BEGIN Input
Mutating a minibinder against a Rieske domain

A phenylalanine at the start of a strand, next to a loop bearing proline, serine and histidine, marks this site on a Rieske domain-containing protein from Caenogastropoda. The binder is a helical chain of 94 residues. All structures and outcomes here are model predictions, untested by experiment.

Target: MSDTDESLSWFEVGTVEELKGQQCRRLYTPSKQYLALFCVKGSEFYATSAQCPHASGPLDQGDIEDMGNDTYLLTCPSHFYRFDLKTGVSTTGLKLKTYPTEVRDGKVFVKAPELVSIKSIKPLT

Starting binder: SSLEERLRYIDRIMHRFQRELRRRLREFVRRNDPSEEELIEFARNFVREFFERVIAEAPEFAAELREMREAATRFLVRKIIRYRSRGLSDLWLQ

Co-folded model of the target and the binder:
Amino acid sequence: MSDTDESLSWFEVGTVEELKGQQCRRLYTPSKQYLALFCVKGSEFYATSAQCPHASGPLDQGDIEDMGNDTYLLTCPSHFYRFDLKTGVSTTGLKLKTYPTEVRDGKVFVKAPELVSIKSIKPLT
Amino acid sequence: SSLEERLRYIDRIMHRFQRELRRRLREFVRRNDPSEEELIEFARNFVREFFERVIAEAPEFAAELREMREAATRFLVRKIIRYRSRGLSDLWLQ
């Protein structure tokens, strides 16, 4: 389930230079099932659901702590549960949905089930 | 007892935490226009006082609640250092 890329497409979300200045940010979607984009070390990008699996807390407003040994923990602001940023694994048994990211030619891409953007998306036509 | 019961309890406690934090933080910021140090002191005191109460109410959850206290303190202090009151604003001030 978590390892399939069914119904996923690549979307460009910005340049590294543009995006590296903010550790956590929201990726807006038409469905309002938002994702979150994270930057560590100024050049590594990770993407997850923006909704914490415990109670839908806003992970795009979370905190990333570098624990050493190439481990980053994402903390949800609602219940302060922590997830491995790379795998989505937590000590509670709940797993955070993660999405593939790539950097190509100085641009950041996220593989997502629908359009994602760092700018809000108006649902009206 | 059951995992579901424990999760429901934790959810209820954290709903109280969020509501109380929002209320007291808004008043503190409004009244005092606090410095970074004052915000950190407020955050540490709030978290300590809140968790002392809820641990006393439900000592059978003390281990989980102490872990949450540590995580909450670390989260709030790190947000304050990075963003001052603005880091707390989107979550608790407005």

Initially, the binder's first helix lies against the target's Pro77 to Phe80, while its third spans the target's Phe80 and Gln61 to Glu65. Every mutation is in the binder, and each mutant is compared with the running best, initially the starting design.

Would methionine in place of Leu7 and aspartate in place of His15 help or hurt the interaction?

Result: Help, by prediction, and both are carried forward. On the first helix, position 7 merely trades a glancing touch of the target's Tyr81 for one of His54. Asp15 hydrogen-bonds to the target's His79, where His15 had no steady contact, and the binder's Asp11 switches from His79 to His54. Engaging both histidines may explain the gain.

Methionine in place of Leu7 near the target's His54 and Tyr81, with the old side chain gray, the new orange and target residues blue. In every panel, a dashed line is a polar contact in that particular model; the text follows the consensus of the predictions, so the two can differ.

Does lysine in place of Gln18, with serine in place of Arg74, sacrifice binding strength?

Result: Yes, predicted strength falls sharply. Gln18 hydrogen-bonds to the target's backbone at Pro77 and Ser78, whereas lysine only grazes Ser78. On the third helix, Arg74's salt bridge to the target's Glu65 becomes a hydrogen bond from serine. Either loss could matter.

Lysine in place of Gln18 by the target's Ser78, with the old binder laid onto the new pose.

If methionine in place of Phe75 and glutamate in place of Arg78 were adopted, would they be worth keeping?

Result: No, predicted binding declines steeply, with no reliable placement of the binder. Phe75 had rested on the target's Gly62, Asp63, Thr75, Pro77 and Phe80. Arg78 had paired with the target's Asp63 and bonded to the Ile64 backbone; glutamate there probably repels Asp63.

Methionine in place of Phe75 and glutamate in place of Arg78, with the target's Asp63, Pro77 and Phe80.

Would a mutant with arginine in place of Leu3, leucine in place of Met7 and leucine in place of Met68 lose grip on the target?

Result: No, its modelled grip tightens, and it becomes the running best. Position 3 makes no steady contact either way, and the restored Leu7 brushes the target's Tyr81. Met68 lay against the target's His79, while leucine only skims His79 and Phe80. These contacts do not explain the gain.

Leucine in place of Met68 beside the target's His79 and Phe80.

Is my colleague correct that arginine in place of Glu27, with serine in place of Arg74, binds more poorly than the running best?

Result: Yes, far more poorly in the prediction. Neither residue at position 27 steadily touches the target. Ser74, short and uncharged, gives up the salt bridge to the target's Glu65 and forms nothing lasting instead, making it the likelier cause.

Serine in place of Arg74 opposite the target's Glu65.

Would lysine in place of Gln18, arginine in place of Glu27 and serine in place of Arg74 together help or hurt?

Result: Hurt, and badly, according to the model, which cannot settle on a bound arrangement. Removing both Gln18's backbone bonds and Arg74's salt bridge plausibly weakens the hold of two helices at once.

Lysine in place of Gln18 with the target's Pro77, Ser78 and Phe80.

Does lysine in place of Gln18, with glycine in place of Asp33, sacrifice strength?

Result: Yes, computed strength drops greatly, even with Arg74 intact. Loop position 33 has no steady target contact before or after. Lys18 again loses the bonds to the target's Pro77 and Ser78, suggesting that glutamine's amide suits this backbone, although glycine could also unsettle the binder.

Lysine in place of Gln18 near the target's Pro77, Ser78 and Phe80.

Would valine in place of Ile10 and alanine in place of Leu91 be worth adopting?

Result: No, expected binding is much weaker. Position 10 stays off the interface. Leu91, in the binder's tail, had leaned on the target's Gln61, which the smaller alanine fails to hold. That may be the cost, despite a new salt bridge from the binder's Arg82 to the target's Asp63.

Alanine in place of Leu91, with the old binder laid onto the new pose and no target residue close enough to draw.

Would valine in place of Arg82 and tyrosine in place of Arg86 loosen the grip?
END Input
[Your instructions]
Exactly as they stand above, write out the entries.

[Exercise output]
Mutating a minibinder against a Rieske domain

A phenylalanine at the start of a strand, next to a loop bearing proline, serine and histidine, marks this site on a Rieske domain-containing protein from Caenogastropoda. The binder is a helical chain of 94 residues. All structures and outcomes here are model predictions, untested by experiment.

Target: MSDTDESLSWFEVGTVEELKGQQCRRLYTPSKQYLALFCVKGSEFYATSAQCPHASGPLDQGDIEDMGNDTYLLTCPSHFYRFDLKTGVSTTGLKLKTYPTEVRDGKVFVKAPELVSIKSIKPLT

Starting binder: SSLEERLRYIDRIMHRFQRELRRRLREFVRRNDPSEEELIEFARNFVREFFERVIAEAPEFAAELREMREAATRFLVRKIIRYRSRGLSDLWLQ

Co-folded model of the target and the binder:
Amino acid sequence: MSDTDESLSWFEVGTVEELKGQQCRRLYTPSKQYLALFCVKGSEFYATSAQCPHASGPLDQGDIEDMGNDTYLLTCPSHFYRFDLKTGVSTTGLKLKTYPTEVRDGKVFVKAPELVSIKSIKPLT
Amino acid sequence: SSLEERLRYIDRIMHRFQRELRRRLREFVRRNDPSEEELIEFARNFVREFFERVIAEAPEFAAELREMREAATRFLVRKIIRYRSRGLSDLWLQ
């Protein structure tokens, strides 16, 4: 389930230079099932659901702590549960949905089930 | 007892935490226009006082609640250092 890329497409979300200045940010979607984009070390990008699996807390407003040994923990602001940023694994048994990211030619891409953007998306036509 | 019961309890406690934090933080910021140090002191005191109460109410959850206290303190202090009151604003001030 978590390892399939069914119904996923690549979307460009910005340049590294543009995006590296903010550790956590929201990726807006038409469905309002938002994702979150994270930057560590100024050049590594990770993407997850923006909704914490415990109670839908806003992970795009979370905190990333570098624990050493190439481990980053994402903390949800609602219940302060922590997830491995790379795998989505937590000590509670709940797993955070993660999405593939790539950097190509100085641009950041996220593989997502629908359009994602760092700018809000108006649902009206 | 059951995992579901424990999760429901934790959810209820954290709903109280969020509501109380929002209320007291808004008043503190409004009244005092606090410095970074004052915000950190407020955050540490709030978290300590809140968790002392809820641990006393439900000592059978003390281990989980102490872990949450540590995580909450670390989260709030790190947000304050990075963003001052603005880091707390989107979550608790407005």

Initially, the binder's first helix lies against the target's Pro77 to Phe80, while its third spans the target's Phe80 and Gln61 to Glu65. Every mutation is in the binder, and each mutant is compared with the running best, initially the starting design.

Would methionine in place of Leu7 and aspartate in place of His15 help or hurt the interaction?

Result: Help, by prediction, and both are carried forward. On the first helix, position 7 merely trades a glancing touch of the target's Tyr81 for one of His54. Asp15 hydrogen-bonds to the target's His79, where His15 had no steady contact, and the binder's Asp11 switches from His79 to His54. Engaging both histidines may explain the gain.

Methionine in place of Leu7 near the target's His54 and Tyr81, with the old side chain gray, the new orange and target residues blue. In every panel, a dashed line is a polar contact in that particular model; the text follows the consensus of the predictions, so the two can differ.

Does lysine in place of Gln18, with serine in place of Arg74, sacrifice binding strength?

Result: Yes, predicted strength falls sharply. Gln18 hydrogen-bonds to the target's backbone at Pro77 and Ser78, whereas lysine only grazes Ser78. On the third helix, Arg74's salt bridge to the target's Glu65 becomes a hydrogen bond from serine. Either loss could matter.

Lysine in place of Gln18 by the target's Ser78, with the old binder laid onto the new pose.

If methionine in place of Phe75 and glutamate in place of Arg78 were adopted, would they be worth keeping?

Result: No, predicted binding declines steeply, with no reliable placement of the binder. Phe75 had rested on the target's Gly62, Asp63, Thr75, Pro77 and Phe80. Arg78 had paired with the target's Asp63 and bonded to the Ile64 backbone; glutamate there probably repels Asp63.

Methionine in place of Phe75 and glutamate in place of Arg78, with the target's Asp63, Pro77 and Phe80.

Would a mutant with arginine in place of Leu3, leucine in place of Met7 and leucine in place of Met68 lose grip on the target?

Result: No, its modelled grip tightens, and it becomes the running best. Position 3 makes no steady contact either way, and the restored Leu7 brushes the target's Tyr81. Met68 lay against the target's His79, while leucine only skims His79 and Phe80. These contacts do not explain the gain.

Leucine in place of Met68 beside the target's His79 and Phe80.

Is my colleague correct that arginine in place of Glu27, with serine in place of Arg74, binds more poorly than the running best?

Result: Yes, far more poorly in the prediction. Neither residue at position 27 steadily touches the target. Ser74, short and uncharged, gives up the salt bridge to the target's Glu65 and forms nothing lasting instead, making it the likelier cause.

Serine in place of Arg74 opposite the target's Glu65.

Would lysine in place of Gln18, arginine in place of Glu27 and serine in place of Arg74 together help or hurt?

Result: Hurt, and badly, according to the model, which cannot settle on a bound arrangement. Removing both Gln18's backbone bonds and Arg74's salt bridge plausibly weakens the hold of two helices at once.

Lysine in place of Gln18 with the target's Pro77, Ser78 and Phe80.

Does lysine in place of Gln18, with glycine in place of Asp33, sacrifice strength?

Result: Yes, computed strength drops greatly, even with Arg74 intact. Loop position 33 has no steady target contact before or after. Lys18 again loses the bonds to the target's Pro77 and Ser78, suggesting that glutamine's amide suits this backbone, although glycine could also unsettle the binder.

Lysine in place of Gln18 near the target's Pro77, Ser78 and Phe80.

Would valine in place of Ile10 and alanine in place of Leu91 be worth adopting?

Result: No, expected binding is much weaker. Position 10 stays off the interface. Leu91, in the binder's tail, had leaned on the target's Gln61, which the smaller alanine fails to hold. That may be the cost, despite a new salt bridge from the binder's Arg82 to the target's Asp63.

Alanine in place of Leu91, with the old binder laid onto the new pose and no target residue close enough to draw.

Would valine in place of Arg82 and tyrosine in place of Arg86 loosen the grip?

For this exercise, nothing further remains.